The parameter sensitivity and rich structure of $C^*(\omega)$ offer deep insight into phase behavior, kinetic bottlenecks, and energy landscape topology in both equilibrium and nonequilibrium regimes.

7. Summary Table: Core Results Across Representative Systems

System/Class	Key Features in $C(\omega)$	References
Supercooled water (NPT/NVE)	Low- $\omega$ HBN peak, fragile–fragile crossover, $C_p-C_v$ anomaly	(Saito et al., 2013, Saito et al., 2018)
Glass-forming van der Waals liquid	Probe-time invariance of $\tau_{c_p}/\tau_\epsilon$ , isomorph scaling	(Roed et al., 2015)
Quantum supercooled liquids	Quantum-induced shift of α-peak, sharper separation of fast/slow relaxation	(Das et al., 11 Jan 2025)
Driven Curie–Weiss, two-level models	Dynamical (frequency-dependent) phase transitions, broadened Schottky peaks, kinetic shoulders	(Fiori et al., 16 Sep 2024, Fiori et al., 30 Apr 2024)
Si $_3$ N $_4$ 2D membranes	Flat $c_p(\omega)$ over decades, low loss, matches static values	(Le et al., 5 Dec 2025)

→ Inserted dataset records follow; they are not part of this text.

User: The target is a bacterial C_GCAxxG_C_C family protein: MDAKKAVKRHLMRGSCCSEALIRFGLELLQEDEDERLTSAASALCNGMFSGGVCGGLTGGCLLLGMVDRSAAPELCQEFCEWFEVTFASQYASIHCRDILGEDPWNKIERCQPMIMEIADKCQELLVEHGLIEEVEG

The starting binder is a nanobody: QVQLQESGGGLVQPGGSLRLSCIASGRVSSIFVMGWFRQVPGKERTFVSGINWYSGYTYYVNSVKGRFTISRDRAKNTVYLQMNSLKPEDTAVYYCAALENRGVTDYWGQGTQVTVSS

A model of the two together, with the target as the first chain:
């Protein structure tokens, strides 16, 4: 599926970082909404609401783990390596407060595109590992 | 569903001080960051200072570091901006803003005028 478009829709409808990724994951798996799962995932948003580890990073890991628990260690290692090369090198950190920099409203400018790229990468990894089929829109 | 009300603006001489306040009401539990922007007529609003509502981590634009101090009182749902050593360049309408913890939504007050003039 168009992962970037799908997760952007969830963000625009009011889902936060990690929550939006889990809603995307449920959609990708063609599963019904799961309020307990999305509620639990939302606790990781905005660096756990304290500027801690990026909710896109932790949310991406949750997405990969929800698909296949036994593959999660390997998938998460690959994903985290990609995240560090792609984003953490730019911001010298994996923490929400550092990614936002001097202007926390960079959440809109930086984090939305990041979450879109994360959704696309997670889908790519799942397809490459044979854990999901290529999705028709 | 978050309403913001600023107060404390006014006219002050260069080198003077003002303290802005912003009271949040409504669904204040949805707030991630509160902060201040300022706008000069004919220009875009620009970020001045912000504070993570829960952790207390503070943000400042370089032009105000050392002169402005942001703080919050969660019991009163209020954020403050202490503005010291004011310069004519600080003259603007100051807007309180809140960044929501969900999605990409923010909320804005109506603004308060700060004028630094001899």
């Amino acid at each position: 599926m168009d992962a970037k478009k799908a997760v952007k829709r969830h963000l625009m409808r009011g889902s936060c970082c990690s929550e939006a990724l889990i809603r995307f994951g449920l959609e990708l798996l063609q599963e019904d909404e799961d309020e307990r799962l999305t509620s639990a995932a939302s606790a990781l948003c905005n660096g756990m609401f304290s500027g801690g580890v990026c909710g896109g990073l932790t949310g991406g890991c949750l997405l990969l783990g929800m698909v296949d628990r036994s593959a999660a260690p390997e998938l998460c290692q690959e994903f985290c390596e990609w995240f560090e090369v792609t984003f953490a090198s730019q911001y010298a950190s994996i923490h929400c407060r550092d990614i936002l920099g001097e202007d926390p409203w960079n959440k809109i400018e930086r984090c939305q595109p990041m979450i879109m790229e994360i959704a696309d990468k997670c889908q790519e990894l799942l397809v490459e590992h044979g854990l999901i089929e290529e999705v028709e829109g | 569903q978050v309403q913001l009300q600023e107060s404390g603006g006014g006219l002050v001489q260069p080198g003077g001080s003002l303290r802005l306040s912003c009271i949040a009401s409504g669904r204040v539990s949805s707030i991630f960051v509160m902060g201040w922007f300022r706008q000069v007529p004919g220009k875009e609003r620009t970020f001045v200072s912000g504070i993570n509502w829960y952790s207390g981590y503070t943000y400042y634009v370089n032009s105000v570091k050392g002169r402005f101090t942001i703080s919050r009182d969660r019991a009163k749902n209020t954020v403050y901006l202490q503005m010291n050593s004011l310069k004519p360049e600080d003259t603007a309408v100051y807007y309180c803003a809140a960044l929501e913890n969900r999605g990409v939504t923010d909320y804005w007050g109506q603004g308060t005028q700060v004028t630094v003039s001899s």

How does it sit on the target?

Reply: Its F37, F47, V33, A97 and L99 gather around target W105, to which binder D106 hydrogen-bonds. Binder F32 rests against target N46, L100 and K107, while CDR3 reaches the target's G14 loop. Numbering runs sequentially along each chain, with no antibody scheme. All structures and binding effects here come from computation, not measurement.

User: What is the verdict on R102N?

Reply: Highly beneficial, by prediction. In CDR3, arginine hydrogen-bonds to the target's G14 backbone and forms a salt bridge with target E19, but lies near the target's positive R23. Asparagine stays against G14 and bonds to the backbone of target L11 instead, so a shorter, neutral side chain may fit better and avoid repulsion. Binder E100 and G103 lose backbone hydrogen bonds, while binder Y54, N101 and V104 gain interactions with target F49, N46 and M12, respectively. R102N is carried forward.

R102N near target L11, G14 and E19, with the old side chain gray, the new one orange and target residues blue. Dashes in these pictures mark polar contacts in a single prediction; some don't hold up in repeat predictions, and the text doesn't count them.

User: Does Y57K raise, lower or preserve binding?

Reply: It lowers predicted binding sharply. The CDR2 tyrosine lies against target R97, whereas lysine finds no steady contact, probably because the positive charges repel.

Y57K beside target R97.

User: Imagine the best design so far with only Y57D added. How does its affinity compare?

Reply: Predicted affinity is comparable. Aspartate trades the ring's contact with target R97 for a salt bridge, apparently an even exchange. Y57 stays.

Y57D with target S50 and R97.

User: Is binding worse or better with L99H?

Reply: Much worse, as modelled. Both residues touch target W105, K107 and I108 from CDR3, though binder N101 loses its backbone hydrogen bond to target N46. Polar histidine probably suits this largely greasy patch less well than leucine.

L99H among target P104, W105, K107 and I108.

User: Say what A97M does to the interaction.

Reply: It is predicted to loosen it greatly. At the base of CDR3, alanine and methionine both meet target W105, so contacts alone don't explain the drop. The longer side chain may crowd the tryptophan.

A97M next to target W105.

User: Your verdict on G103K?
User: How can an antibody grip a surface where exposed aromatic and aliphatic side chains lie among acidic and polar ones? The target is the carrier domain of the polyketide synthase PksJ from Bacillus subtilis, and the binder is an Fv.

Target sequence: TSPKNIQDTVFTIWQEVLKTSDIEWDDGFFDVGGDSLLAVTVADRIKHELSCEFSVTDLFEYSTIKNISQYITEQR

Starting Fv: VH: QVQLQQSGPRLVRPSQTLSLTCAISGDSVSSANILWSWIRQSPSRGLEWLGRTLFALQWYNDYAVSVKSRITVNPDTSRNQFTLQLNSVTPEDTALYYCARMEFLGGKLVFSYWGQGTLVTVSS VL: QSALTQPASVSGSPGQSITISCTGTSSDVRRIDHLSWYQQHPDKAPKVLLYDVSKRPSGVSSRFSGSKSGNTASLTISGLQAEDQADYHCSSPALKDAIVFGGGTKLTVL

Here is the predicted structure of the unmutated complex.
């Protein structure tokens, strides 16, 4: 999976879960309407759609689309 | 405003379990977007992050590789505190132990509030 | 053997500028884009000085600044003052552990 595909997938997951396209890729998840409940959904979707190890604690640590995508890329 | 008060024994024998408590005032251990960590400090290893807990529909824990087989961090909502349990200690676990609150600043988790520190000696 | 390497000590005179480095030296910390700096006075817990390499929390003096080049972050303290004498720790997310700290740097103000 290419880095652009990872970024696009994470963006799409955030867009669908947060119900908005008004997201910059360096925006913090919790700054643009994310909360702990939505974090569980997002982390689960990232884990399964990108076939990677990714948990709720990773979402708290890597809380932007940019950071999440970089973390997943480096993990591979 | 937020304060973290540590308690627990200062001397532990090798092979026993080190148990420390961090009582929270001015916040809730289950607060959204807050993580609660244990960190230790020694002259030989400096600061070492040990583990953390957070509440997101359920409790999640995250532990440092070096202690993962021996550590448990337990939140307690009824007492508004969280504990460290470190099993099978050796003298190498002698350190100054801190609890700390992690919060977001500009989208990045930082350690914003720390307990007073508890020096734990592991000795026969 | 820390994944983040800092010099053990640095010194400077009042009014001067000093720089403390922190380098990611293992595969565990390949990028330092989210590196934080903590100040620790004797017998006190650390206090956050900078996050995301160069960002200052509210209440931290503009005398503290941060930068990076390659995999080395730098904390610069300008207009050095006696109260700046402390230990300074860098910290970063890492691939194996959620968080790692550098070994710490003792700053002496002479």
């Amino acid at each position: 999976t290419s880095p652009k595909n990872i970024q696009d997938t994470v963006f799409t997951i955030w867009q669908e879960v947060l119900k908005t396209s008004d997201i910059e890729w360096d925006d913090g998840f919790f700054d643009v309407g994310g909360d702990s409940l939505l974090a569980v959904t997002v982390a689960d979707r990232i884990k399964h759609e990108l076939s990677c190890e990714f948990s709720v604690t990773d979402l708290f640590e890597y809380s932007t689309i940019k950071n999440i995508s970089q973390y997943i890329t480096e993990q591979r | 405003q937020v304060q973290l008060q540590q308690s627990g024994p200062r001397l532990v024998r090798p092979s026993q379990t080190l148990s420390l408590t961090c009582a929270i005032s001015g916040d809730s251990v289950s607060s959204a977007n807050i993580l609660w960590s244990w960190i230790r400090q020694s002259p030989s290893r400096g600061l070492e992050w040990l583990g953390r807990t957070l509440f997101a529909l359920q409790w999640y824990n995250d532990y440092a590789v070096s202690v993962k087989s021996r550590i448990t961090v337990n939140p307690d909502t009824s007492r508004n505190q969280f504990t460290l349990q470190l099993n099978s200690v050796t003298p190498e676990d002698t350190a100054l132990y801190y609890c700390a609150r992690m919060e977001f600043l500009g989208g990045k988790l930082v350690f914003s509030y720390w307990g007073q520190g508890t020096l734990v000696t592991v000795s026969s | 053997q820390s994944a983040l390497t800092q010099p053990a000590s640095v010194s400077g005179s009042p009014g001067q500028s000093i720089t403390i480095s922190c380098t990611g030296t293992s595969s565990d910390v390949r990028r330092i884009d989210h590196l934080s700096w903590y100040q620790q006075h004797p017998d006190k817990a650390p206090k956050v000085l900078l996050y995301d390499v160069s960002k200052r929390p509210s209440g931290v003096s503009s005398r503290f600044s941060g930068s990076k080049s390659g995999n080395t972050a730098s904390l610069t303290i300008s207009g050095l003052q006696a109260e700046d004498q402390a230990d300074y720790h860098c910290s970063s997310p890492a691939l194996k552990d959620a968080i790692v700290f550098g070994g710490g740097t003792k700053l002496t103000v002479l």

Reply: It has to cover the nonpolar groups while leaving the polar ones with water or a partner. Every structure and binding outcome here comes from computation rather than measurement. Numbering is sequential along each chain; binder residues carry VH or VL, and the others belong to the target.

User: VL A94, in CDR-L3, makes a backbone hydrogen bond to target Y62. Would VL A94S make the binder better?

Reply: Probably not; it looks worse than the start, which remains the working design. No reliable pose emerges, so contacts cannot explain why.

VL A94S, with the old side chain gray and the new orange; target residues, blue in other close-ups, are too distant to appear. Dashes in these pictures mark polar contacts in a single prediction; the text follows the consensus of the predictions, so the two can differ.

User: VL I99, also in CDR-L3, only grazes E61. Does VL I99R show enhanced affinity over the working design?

Frequency-dependent specific heat thus functions as a spectral, time-resolved thermodynamic response—interpolating between equilibrium calorimetry and dynamic susceptibility—uniquely sensitive to the interplay of microscopic, collective, and nonequilibrium processes across a spectrum of condensed matter systems.